→ **Activity**
Check the entries below and say how many lines include the word "earlier". No other text is wanted.

→ **Data in this exercise**
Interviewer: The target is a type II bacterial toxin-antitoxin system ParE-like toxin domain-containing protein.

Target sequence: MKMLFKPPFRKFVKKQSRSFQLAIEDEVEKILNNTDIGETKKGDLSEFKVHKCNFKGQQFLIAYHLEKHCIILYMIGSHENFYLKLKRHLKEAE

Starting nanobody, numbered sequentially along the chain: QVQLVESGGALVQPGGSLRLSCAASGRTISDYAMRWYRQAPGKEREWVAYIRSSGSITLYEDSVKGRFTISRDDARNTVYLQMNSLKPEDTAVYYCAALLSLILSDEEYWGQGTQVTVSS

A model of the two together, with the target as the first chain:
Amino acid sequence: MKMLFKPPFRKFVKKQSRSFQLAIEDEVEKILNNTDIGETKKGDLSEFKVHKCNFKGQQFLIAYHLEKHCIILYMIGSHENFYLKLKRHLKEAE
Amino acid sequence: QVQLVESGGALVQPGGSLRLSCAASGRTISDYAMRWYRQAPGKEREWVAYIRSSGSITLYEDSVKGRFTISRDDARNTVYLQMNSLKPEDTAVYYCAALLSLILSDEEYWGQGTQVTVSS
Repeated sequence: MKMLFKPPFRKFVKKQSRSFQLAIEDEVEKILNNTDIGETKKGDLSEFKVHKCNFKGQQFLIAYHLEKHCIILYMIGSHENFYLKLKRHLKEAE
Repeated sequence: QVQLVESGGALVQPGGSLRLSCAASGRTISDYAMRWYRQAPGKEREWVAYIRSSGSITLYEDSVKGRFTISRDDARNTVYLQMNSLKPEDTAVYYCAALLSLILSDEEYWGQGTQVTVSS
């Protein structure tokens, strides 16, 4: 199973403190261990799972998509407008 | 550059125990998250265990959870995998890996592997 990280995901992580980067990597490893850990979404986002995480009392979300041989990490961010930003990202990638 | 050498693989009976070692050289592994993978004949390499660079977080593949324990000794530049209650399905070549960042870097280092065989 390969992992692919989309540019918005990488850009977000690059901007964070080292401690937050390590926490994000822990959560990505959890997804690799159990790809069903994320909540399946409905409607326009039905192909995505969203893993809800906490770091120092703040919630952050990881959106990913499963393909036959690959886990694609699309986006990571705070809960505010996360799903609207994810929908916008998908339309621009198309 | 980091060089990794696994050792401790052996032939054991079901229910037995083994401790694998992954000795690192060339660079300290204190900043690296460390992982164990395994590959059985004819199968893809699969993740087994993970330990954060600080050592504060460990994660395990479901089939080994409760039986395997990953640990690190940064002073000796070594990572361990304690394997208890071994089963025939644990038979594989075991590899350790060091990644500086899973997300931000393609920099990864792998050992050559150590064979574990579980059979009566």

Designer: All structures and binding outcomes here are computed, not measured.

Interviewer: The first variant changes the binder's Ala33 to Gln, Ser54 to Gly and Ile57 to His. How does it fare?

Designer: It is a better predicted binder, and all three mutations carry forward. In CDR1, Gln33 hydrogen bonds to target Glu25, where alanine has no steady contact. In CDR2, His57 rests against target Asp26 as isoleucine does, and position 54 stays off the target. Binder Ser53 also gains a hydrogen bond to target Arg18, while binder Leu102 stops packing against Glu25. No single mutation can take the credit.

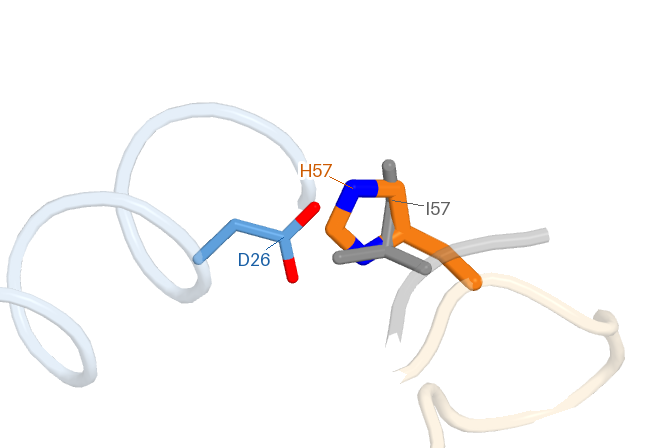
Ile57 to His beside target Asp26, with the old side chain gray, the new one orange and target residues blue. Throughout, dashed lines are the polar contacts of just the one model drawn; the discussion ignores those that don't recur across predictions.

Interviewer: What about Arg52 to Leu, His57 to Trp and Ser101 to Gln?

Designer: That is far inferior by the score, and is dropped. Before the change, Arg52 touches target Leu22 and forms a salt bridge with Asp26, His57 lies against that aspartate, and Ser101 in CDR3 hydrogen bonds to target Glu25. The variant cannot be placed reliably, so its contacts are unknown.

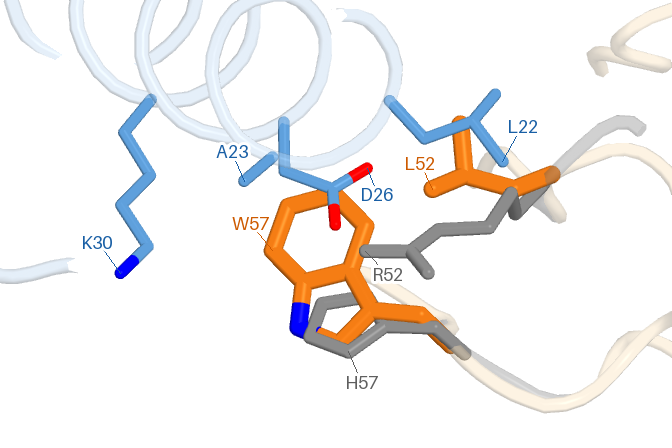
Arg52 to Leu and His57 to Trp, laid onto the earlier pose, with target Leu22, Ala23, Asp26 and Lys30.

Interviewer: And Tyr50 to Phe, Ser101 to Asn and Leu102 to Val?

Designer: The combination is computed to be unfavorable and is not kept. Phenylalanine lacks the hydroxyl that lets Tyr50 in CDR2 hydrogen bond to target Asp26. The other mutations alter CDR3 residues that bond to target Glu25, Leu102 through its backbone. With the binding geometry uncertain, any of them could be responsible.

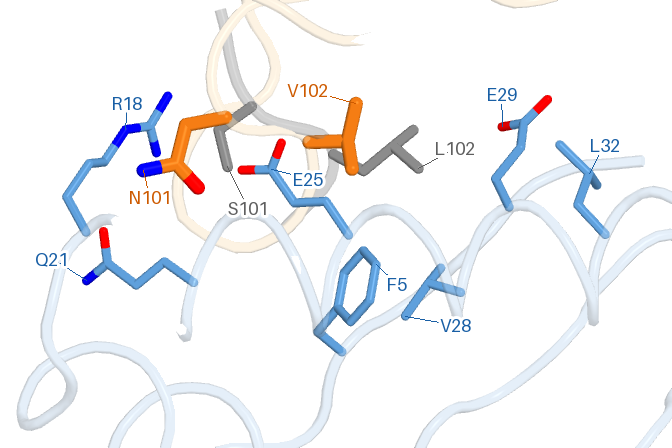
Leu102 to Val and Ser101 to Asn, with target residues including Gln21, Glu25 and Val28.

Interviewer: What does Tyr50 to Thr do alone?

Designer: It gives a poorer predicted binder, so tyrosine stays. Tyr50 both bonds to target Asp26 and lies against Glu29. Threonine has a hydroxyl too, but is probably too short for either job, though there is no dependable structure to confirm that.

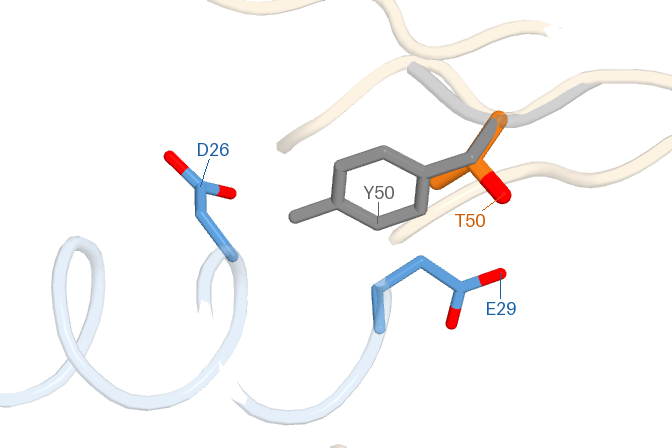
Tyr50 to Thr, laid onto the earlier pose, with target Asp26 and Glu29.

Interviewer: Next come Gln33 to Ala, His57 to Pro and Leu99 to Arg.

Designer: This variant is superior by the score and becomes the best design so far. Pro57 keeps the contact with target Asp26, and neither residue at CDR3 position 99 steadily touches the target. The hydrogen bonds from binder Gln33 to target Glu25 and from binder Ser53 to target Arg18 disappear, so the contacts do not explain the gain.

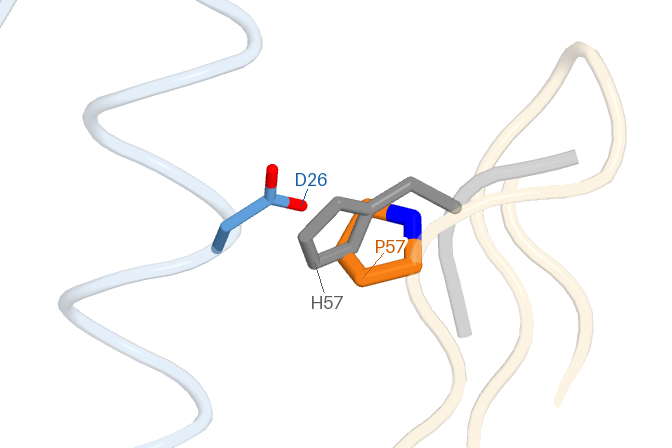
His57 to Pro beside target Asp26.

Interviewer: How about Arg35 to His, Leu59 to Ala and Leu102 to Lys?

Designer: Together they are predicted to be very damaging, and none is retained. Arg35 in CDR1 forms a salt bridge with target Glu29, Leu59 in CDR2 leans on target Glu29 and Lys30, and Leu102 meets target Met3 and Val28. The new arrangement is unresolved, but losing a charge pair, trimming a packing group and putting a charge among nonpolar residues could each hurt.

→ **Response for this exercise**
2